Pick potential friends based on social behaviours you can tolerate/are mostly comfortable with. Try to lead by example, remind them (and yourself) it’s okay to be wrong, and make an effort of acknowledging you’re wrong when you are. Most people won’t miss a bad friend, but will listen to a good one who they know they can safely talk to. Tell some things about yourself (not identifying) to make the process of sharing things easier, but hold back on the more sensitive information until you feel you matter as a person to them. Making friends with people you know you can’t trust (at least yet) can be risky, and I recommend only doing it online. I also recommend practicing good OPSEC in general. Those things being in place, the worst someone can do is reject you. Even getting rejected from entire spaces doesn’t ultimately matter – there are more spaces. Rejection hurts, but it’s inevitable if you want to make a difference. People will resist change.

Rather than looking at it as just rejection, you can also see it as someone reaching the threshold of their courage.

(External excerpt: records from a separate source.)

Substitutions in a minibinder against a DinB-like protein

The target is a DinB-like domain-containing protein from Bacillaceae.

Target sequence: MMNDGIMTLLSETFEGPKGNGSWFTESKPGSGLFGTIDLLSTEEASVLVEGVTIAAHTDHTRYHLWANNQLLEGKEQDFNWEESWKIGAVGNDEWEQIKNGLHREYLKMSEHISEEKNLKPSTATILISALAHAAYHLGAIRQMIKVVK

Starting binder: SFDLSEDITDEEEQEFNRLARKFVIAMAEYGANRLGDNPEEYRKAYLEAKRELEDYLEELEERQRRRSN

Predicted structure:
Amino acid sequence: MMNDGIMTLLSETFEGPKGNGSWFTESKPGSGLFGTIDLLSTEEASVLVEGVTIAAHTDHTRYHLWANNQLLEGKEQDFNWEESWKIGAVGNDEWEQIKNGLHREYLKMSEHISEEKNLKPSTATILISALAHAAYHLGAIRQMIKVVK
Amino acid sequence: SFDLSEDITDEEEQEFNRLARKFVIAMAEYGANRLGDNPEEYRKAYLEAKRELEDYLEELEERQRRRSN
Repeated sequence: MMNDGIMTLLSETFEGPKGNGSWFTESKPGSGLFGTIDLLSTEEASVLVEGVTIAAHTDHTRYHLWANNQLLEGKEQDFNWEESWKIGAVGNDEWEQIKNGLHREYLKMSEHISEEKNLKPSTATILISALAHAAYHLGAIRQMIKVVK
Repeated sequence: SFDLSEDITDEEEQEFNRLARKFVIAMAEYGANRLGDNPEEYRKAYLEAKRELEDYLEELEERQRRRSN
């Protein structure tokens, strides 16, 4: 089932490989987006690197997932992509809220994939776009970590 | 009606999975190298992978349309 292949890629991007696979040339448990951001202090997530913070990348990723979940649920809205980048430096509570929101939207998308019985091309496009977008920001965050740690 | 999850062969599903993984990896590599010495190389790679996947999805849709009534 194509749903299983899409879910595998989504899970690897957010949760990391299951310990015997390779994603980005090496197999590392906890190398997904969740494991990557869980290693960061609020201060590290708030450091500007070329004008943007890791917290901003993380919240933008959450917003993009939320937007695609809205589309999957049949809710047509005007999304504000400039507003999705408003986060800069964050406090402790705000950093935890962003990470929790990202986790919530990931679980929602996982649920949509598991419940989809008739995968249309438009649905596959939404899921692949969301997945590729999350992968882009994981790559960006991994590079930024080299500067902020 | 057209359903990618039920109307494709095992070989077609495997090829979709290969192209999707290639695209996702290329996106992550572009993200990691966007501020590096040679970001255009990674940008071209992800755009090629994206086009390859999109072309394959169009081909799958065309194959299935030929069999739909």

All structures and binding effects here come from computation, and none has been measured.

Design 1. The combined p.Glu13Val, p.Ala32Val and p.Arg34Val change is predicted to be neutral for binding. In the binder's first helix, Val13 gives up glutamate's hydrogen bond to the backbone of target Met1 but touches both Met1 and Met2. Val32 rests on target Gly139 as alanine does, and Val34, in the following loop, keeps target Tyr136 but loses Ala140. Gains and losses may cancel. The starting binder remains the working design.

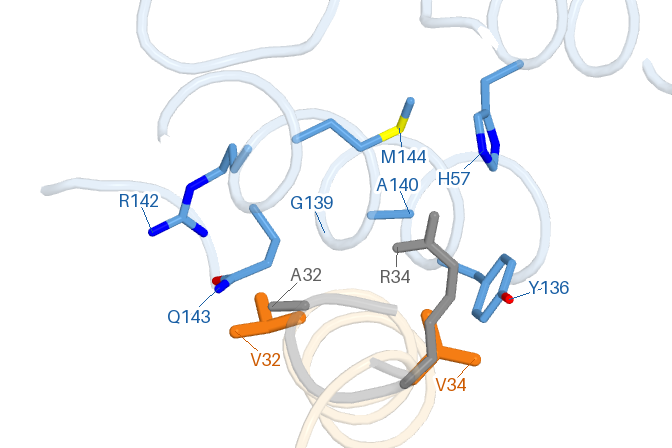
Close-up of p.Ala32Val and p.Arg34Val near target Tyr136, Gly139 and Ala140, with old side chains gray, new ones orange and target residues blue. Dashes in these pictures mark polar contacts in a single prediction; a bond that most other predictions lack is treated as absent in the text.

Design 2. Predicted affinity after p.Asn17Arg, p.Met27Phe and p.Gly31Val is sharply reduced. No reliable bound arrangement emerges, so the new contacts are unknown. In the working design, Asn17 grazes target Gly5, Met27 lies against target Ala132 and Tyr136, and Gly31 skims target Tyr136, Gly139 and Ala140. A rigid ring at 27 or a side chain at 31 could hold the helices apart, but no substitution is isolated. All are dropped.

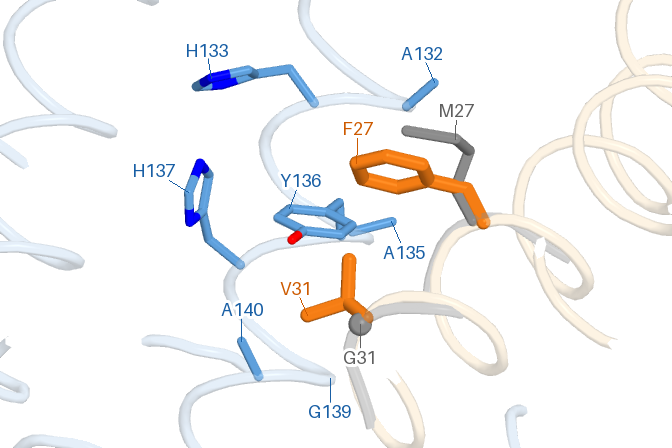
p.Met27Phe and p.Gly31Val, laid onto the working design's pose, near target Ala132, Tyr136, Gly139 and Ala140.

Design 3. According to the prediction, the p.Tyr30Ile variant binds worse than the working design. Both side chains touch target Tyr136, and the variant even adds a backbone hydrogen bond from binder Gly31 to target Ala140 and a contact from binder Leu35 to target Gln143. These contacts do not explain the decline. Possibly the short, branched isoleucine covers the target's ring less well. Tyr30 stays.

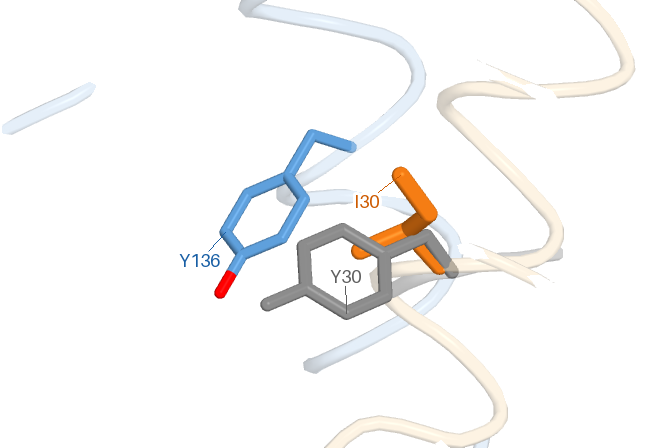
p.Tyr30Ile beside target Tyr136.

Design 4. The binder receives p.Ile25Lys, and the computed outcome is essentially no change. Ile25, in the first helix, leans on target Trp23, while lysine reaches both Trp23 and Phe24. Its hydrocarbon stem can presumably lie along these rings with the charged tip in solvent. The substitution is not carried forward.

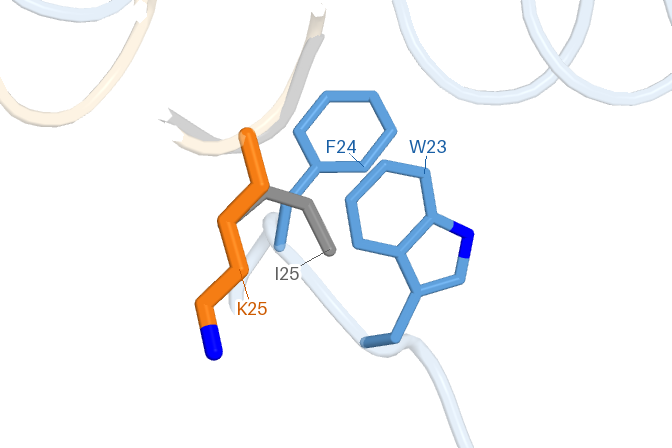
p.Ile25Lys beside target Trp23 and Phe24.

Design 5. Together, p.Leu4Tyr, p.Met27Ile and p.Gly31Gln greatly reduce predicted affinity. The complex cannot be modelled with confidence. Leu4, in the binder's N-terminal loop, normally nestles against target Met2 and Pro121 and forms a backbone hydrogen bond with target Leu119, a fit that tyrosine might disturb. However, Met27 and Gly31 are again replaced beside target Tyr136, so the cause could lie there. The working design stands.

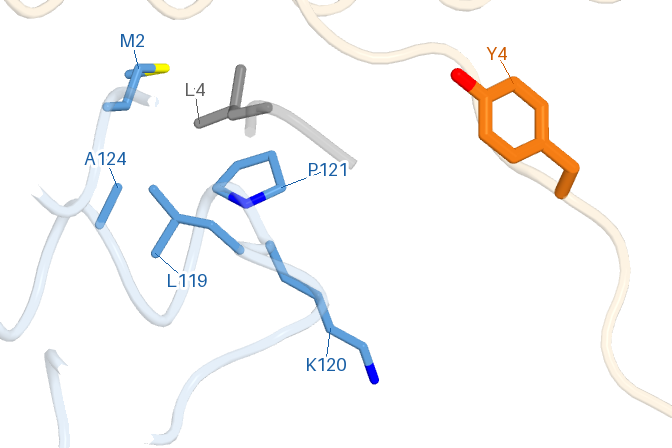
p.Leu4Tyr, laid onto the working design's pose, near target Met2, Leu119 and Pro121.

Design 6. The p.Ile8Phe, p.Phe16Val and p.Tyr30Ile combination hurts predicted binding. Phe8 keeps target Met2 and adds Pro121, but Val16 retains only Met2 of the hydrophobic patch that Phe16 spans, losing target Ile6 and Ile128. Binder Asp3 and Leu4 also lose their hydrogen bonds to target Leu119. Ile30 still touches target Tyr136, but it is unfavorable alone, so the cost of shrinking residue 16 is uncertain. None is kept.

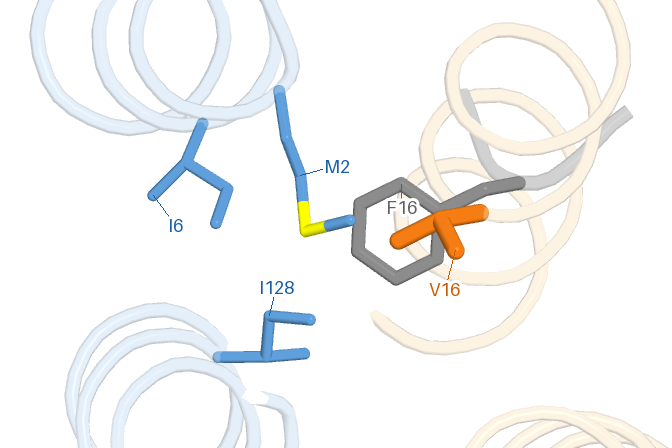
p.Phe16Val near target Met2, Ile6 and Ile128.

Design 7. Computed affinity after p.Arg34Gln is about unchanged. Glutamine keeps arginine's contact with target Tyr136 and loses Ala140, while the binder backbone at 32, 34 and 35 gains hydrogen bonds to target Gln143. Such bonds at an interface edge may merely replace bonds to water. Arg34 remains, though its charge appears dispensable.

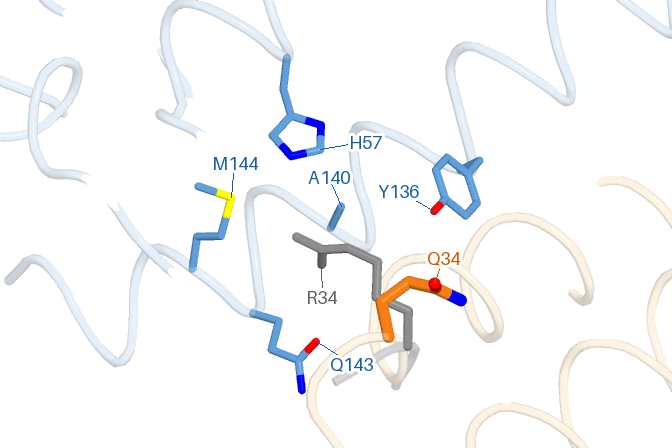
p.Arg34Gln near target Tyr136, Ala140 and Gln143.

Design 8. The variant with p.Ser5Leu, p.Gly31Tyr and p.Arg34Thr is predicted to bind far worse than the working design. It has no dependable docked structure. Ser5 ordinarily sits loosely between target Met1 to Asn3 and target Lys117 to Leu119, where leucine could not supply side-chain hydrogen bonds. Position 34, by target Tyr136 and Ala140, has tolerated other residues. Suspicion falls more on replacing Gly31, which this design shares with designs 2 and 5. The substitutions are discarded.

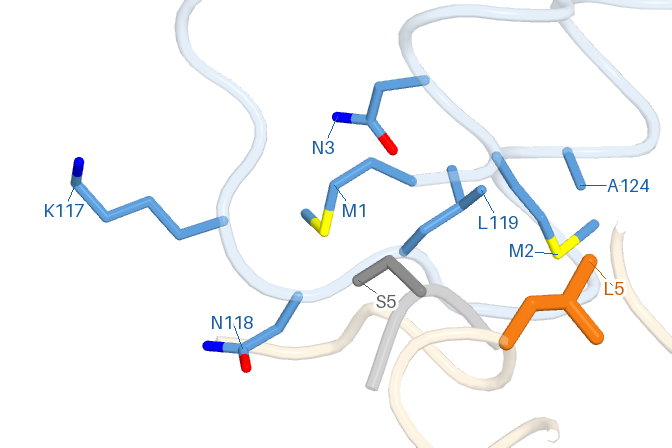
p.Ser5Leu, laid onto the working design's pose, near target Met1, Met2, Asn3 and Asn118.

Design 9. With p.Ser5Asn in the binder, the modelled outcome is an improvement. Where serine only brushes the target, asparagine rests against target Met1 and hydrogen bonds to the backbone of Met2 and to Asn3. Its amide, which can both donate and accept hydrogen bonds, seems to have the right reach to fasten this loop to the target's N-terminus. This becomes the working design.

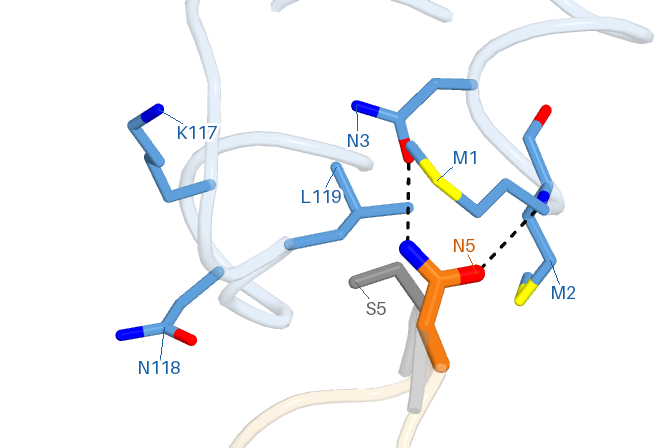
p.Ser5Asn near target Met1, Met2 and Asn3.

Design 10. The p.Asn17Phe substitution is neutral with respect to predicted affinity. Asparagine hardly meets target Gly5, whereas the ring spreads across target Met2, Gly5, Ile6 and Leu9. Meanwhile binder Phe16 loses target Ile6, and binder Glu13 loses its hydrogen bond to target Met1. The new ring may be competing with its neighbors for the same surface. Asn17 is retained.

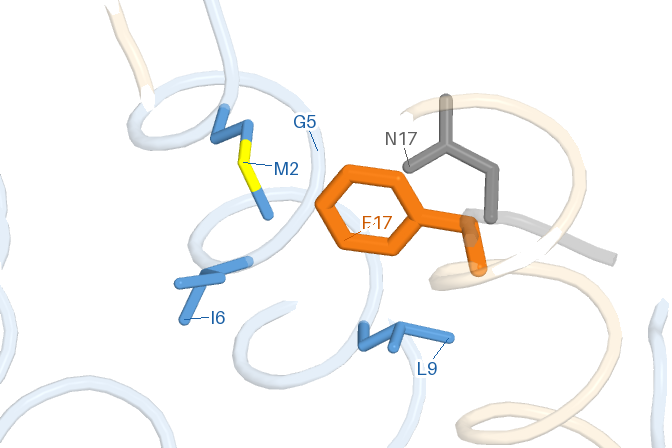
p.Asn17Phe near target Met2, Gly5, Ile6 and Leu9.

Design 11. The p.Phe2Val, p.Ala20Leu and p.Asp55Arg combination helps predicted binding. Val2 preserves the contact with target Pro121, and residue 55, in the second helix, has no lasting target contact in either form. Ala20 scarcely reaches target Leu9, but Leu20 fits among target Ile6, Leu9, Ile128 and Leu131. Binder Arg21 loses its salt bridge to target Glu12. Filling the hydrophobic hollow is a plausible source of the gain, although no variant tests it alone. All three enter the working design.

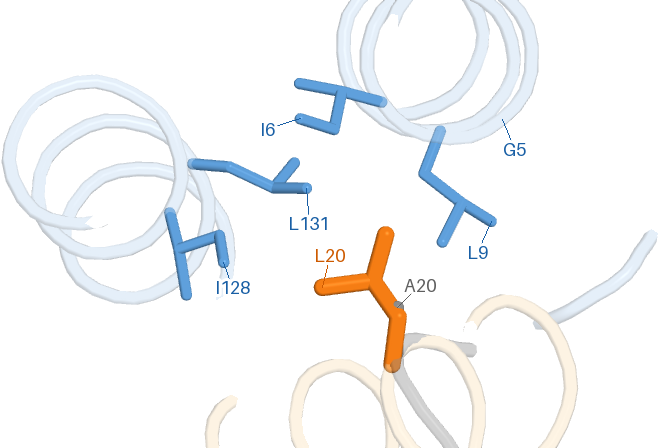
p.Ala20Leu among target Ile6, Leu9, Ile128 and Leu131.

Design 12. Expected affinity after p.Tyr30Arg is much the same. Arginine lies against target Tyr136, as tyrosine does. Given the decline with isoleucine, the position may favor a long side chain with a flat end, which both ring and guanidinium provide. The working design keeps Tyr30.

Any social minority can present facts to back up the bigotry they face – real studies done by experts in respective fields. But as a minority, opinions favouring us or even treating us objectively are often ignored. You might give someone a study about MAPs, evidence that shows stigma is harmful, or maybe you’ll present them with the fact that most MAPs discover their attractions at 14. Maybe they’ll respond with conversion therapy, and you can provide facts against it.  If after all that, someone denies the information and refuses to accept MAP issues as real issues, this person has reached the limits of their courage. They’re either afraid to stand beside you or they bury that fear under resentment. Or at worst, they don’t care and just want an excuse to hurt people. It takes guts to be a MAP, it takes guts to be the most rejected of the rejects. It takes courage to even stand beside us. Some people will buckle under pressure. Those people can’t be allies in their current state, and aren’t worth sacrificing your comfort/wellbeing.

Move on to the next target, make more friends. Maybe in time, someone who wouldn’t change before will change their mind. Keep moving forward.